Healthiest State Campaign Action Areas and Measures
| Action Areas | Measures |
|---|---|
| Promoting community health | Promoting economic well-being, raising the high school graduation rate |
| Investing in preventative care | Insuring for preventative care, investing in public health systems |
| Increasing investment in health services | Health Home, improving medical care quality |
| Protecting against injury & disease | Use of proven preventive care, preventing injury and violence |
| Avoiding addictions | Discouraging smoking and drinking |
| Engaging in healthy habits | Engaging in physical activity and proper nutrition |

===Launch and beyond===
In 2005, the campaign launched a quarterly magazine, Thrive!, which reached an initial statewide circulation of 150,000 copies distributed through libraries, universities, and hospitals. The publication provided resources on healthy lifestyles and featured local figures, such as Suzy Preston, a winner of NBC's The Biggest Loser, and former Seattle Seahawks player Shaun Alexander.

The campaign began to focus on the political aspects of health in 2006, developing a priority list and working with the Washington State Legislature to produce laws and policies to improve Washington's health.

In 2007, Washington State's health rank climbed from 15th to 12th, becoming one of five states to earn the title of "Most Improved State." Washington was ranked 10th on the WHF's 2008 Report Card.

===Healthiest State xChange===
In 2010, the WHF unveiled the Healthiest State xChange and implemented the first steps of its launch in 2011. The program provided free support for consumers and businesses to help purchase and manage health insurance plans.

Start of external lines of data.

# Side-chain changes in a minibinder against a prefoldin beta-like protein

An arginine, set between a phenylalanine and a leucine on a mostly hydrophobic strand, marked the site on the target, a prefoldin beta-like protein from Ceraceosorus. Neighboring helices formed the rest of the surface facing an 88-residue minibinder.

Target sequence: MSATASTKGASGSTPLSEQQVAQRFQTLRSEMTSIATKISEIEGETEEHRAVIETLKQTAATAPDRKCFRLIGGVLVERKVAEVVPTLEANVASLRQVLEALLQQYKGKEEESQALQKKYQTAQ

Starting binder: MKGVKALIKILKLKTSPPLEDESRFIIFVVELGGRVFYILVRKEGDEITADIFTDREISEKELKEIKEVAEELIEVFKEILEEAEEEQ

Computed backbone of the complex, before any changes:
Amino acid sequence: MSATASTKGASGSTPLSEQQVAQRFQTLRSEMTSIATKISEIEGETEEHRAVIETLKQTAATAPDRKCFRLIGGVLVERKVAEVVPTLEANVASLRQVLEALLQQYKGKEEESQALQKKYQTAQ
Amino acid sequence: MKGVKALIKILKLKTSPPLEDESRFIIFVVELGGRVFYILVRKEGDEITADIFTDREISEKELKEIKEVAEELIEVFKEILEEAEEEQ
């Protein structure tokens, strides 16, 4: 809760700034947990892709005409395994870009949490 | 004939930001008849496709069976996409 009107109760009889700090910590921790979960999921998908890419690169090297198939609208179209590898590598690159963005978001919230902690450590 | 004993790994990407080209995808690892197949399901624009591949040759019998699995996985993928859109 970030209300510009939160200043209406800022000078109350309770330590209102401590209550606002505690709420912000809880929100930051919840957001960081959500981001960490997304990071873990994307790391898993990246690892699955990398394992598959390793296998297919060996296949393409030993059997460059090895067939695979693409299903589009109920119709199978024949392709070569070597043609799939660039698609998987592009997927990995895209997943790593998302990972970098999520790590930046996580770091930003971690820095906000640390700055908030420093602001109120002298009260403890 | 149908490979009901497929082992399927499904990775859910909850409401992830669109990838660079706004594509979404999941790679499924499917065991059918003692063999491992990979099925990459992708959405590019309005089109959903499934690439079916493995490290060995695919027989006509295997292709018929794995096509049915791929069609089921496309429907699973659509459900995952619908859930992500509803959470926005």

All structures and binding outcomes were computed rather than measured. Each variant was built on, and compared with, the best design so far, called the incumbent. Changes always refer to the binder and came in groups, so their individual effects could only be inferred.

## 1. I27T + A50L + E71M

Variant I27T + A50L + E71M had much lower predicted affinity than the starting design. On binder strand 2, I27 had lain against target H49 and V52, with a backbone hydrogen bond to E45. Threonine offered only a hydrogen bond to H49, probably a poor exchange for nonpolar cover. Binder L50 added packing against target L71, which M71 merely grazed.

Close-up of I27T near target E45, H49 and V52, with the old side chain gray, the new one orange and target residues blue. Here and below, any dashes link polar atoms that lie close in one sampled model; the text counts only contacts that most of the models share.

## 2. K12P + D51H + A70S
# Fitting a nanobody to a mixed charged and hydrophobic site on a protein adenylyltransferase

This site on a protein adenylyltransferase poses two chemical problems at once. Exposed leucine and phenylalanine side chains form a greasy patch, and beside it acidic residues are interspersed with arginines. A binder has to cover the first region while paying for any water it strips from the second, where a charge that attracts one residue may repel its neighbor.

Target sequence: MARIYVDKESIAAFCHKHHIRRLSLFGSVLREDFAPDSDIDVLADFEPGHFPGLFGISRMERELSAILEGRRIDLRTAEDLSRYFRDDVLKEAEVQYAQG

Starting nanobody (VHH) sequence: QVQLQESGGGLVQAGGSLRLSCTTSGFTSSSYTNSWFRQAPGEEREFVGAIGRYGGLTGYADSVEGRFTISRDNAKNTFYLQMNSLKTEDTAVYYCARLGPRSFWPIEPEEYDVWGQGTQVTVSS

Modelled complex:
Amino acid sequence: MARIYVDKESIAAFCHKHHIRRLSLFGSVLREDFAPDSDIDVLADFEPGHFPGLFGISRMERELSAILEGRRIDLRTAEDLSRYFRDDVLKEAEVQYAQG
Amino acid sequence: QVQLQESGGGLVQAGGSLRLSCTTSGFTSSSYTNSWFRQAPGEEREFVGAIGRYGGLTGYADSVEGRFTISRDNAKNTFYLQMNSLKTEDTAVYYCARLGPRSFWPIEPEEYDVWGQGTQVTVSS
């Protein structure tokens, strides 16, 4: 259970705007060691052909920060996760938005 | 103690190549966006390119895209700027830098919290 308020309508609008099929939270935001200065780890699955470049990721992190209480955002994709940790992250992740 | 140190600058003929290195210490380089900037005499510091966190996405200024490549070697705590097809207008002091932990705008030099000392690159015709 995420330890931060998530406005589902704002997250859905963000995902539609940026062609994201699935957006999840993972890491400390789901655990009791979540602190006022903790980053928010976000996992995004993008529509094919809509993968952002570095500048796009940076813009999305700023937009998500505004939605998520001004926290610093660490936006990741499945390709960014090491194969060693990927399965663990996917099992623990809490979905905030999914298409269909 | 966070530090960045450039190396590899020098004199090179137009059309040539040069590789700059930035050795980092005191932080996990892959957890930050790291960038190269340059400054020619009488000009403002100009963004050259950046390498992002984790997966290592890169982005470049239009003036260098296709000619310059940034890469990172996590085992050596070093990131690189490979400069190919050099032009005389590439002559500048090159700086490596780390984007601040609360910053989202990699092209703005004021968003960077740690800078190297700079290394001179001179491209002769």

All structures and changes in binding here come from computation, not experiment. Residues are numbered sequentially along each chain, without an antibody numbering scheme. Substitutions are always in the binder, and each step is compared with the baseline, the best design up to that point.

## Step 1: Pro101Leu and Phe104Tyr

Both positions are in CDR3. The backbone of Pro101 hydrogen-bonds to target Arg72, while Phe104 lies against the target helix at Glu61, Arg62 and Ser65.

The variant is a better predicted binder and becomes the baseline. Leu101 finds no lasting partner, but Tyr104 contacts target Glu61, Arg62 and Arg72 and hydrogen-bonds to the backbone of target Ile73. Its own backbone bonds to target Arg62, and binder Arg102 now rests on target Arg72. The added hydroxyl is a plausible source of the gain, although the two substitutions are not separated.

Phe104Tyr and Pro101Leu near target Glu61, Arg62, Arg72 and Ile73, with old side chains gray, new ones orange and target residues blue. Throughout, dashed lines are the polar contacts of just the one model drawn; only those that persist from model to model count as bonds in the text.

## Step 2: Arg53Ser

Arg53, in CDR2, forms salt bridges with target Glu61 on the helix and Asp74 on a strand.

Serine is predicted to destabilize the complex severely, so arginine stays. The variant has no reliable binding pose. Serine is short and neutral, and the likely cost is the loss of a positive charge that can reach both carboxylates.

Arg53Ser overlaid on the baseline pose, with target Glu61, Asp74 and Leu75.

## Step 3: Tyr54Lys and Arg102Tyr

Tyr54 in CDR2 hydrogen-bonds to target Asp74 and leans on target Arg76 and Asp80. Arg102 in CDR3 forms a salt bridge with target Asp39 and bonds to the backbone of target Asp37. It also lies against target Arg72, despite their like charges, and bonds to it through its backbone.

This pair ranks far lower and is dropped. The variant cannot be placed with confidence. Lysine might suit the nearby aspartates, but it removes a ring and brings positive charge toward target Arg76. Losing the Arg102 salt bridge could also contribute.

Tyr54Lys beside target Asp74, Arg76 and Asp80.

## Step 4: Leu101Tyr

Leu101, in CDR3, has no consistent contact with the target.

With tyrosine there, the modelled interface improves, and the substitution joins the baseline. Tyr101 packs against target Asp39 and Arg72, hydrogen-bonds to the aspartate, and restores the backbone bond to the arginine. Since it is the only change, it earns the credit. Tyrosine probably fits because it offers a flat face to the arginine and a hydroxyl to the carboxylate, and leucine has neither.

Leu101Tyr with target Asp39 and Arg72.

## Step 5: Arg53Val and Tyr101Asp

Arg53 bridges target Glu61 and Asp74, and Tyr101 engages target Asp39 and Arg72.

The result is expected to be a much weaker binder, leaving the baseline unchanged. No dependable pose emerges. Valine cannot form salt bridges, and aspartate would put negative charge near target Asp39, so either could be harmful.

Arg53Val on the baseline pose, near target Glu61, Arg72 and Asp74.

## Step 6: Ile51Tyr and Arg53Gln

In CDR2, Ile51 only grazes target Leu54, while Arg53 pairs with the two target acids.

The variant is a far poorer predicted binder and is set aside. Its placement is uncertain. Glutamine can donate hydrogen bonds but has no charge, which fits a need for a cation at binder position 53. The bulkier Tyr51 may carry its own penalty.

The service also encouraged users to make the WHF their insurance broker of record, after which the WHF would charge a commission for its services.

The program was established as a revenue source for the WHF, which had depleted its financial reserves. In 2012, the WHF concluded that the program's income would be insufficient to cover operational expenses. In 2013, the WHF wound down its major operations, sold the xChange program to a private insurance broker, and subsequently suspended it.